◆ **TASK STATEMENT**
Only some lines are wanted. Transcribe, exactly, the lines below from the line with "Ala44Val beside the target's Leu35 and Ala39." up to and including the line with "Interviewer: The binder's Arg8, in".

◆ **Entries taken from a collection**
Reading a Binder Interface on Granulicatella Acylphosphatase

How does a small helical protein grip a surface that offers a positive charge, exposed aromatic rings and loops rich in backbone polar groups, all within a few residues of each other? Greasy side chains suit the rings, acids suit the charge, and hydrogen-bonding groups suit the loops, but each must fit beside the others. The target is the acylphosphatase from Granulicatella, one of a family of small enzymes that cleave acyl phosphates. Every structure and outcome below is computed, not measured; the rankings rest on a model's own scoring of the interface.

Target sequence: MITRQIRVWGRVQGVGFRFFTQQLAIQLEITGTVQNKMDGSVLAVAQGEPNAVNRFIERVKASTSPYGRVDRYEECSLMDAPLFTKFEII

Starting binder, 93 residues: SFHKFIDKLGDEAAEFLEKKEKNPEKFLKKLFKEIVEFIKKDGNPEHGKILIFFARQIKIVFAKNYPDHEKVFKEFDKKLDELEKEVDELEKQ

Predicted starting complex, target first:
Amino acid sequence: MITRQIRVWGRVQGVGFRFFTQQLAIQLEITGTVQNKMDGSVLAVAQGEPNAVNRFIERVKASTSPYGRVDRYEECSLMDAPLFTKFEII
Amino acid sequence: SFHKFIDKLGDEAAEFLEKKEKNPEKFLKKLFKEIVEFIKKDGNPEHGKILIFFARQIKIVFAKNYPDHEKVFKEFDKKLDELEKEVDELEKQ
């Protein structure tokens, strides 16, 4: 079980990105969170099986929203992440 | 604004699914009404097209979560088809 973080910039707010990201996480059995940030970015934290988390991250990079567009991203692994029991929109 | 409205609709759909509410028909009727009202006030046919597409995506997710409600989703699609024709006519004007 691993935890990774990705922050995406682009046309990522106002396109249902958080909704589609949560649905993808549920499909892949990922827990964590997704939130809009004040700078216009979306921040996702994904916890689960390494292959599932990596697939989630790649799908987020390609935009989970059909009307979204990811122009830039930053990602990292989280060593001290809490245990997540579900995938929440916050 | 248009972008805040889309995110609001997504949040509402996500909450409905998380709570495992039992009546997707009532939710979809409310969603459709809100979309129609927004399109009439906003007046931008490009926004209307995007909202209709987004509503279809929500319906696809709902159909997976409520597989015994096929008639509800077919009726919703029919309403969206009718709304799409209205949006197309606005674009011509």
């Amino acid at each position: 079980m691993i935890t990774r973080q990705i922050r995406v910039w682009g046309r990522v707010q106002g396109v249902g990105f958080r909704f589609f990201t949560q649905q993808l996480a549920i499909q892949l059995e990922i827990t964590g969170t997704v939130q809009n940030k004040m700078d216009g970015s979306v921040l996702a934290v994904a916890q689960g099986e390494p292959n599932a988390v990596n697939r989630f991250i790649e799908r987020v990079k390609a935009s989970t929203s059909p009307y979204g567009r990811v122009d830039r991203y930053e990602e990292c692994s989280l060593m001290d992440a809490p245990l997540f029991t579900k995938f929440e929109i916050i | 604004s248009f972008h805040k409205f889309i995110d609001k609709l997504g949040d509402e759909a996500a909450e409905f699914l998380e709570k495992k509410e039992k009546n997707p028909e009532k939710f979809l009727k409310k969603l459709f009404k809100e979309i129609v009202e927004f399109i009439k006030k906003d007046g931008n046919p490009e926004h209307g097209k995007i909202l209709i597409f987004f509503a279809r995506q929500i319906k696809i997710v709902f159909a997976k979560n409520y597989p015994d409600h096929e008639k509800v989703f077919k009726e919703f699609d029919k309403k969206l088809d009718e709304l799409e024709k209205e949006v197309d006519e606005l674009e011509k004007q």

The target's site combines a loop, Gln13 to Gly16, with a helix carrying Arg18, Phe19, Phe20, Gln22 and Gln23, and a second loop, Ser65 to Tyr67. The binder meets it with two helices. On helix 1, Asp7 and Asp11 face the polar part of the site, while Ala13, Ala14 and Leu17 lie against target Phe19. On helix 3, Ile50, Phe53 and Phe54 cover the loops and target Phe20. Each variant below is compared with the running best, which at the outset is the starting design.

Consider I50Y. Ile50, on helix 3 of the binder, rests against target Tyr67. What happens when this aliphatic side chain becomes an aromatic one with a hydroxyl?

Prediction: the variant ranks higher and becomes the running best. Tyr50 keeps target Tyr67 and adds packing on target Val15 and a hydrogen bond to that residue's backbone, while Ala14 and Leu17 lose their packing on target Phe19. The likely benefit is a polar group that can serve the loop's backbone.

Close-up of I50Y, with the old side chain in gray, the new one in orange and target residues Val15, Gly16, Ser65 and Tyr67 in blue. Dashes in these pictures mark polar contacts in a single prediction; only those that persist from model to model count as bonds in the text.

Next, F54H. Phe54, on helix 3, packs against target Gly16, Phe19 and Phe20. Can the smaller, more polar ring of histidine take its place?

---

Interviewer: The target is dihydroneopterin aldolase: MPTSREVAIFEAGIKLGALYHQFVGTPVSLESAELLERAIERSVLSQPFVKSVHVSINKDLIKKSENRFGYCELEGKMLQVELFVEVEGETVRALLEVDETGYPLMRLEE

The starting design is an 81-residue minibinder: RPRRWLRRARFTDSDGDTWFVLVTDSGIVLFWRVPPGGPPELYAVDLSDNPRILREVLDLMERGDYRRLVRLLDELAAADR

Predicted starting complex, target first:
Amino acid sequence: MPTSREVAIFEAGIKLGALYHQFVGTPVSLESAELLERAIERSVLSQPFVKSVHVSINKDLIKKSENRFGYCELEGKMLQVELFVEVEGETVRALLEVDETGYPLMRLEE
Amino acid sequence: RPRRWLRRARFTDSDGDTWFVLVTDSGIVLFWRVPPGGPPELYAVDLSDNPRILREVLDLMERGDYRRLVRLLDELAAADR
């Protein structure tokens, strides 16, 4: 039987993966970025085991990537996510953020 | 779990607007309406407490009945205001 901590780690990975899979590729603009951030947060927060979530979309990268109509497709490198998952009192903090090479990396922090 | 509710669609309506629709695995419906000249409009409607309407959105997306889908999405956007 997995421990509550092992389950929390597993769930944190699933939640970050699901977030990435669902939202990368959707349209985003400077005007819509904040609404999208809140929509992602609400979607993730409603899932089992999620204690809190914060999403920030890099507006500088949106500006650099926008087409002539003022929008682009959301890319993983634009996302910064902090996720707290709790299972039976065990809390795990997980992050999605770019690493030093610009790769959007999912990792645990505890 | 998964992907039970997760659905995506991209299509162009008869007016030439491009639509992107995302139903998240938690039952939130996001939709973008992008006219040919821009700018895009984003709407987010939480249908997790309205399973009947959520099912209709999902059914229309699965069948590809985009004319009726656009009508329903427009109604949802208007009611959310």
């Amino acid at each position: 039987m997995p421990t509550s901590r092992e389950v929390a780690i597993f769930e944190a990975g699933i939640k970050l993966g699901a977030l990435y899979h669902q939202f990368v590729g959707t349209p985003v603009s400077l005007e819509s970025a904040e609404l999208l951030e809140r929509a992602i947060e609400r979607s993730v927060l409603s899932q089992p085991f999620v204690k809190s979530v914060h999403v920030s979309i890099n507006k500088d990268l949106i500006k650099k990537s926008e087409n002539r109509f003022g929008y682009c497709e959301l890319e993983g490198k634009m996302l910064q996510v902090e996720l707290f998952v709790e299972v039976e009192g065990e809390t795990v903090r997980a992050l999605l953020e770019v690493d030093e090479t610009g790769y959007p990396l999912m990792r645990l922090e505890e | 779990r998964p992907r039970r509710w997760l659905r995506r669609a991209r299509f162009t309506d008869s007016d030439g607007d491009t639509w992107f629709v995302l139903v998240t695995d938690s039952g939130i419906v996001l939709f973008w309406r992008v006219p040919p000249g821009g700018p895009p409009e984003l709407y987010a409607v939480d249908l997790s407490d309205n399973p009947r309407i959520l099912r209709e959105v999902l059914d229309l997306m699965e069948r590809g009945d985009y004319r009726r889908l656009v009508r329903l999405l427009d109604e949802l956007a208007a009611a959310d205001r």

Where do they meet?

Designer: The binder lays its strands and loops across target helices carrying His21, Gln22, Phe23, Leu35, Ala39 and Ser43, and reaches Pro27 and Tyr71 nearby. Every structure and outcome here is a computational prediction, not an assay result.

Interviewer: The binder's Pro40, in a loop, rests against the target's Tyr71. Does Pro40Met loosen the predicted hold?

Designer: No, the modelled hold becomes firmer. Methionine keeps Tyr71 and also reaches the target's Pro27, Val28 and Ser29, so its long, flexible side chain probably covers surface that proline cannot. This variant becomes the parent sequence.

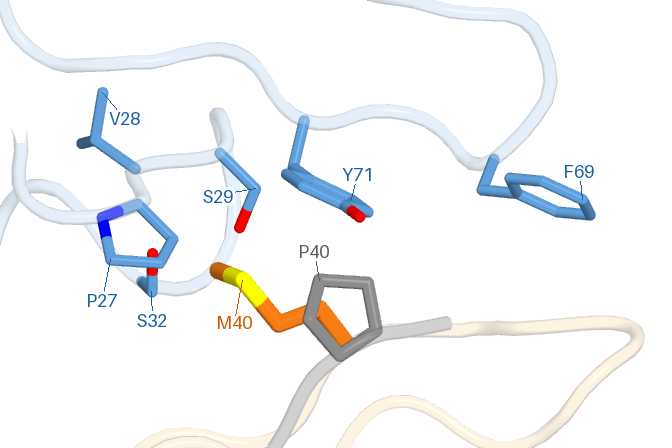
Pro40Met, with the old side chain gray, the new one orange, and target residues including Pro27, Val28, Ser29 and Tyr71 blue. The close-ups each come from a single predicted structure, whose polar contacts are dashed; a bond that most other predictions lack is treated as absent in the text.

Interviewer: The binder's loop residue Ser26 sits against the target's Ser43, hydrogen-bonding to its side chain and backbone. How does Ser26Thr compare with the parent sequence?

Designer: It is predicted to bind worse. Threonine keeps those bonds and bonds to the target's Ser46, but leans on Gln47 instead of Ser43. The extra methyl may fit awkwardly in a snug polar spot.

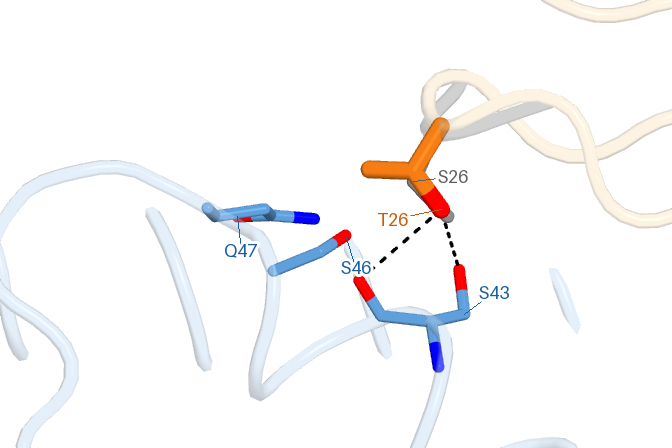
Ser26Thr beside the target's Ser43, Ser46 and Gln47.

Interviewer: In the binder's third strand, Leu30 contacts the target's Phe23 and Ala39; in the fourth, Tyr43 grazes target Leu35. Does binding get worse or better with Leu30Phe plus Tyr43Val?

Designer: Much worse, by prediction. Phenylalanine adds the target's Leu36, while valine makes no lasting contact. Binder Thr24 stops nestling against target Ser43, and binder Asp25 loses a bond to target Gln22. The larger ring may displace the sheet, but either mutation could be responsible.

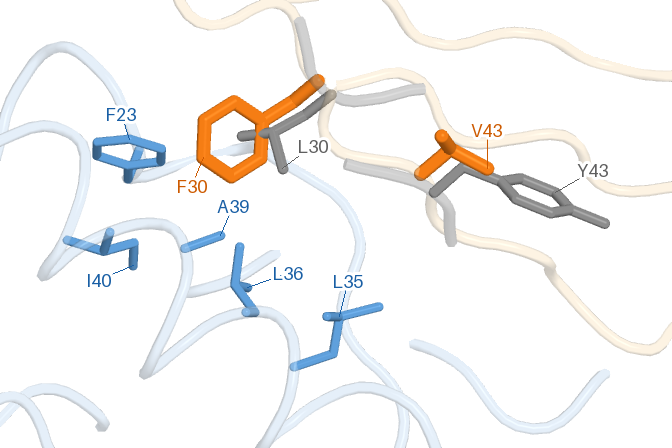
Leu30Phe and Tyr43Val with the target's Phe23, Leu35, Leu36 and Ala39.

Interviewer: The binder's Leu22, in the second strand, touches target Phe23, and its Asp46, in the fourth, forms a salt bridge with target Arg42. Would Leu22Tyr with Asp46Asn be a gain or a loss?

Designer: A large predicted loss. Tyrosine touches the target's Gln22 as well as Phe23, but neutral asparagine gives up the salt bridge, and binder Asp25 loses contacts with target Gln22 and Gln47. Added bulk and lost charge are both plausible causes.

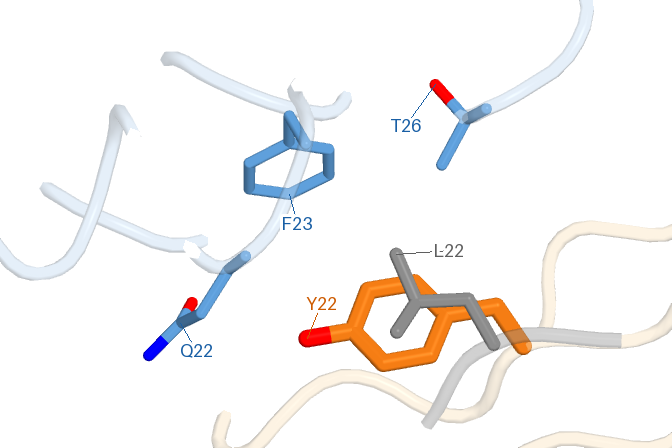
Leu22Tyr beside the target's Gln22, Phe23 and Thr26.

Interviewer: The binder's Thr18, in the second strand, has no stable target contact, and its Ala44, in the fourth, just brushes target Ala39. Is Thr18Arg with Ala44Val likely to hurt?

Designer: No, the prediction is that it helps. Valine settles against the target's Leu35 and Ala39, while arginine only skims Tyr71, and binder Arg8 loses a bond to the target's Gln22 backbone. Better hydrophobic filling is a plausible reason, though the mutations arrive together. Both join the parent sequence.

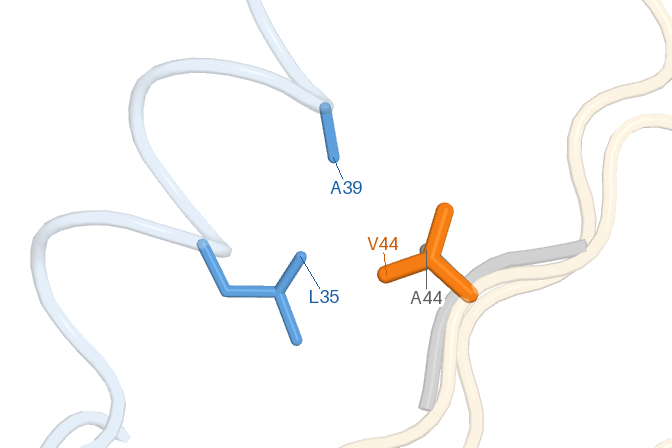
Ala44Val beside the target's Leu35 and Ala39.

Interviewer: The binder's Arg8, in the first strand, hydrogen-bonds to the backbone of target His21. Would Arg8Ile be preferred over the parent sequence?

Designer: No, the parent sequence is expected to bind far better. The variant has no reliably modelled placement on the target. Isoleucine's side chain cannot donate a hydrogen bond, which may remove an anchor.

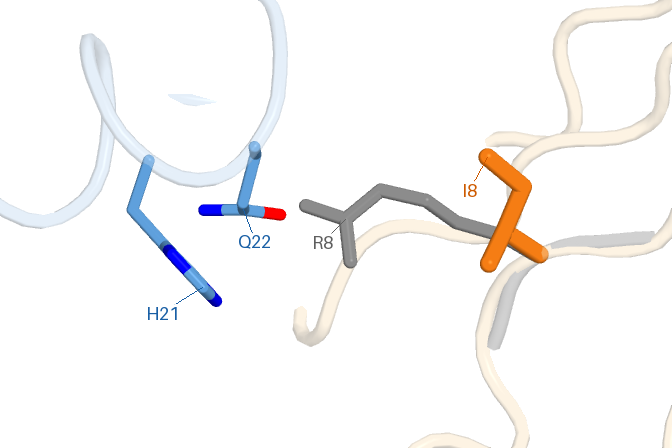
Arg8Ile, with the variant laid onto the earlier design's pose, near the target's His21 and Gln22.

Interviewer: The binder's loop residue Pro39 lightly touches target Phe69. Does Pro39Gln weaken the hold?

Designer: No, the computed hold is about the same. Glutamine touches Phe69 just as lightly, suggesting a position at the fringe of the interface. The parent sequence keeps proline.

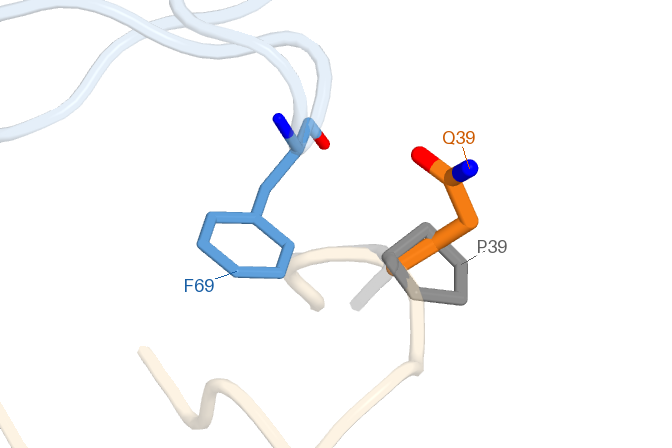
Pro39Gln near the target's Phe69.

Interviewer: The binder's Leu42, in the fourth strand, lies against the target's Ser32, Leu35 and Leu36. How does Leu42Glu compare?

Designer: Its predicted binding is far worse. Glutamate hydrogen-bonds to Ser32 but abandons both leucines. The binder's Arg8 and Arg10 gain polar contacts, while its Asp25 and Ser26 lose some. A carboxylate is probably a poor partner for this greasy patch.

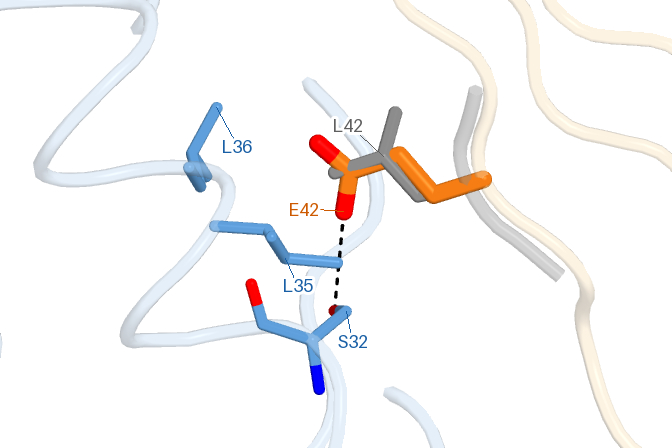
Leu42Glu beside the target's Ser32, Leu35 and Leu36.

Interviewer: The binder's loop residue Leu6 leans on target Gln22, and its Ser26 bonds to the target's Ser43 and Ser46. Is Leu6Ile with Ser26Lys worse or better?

◆ **ANSWER SPACE**
Ala44Val beside the target's Leu35 and Ala39.

Interviewer: The binder's Arg8, in the first strand, hydrogen-bonds to the backbone of target His21. Would Arg8Ile be preferred over the parent sequence?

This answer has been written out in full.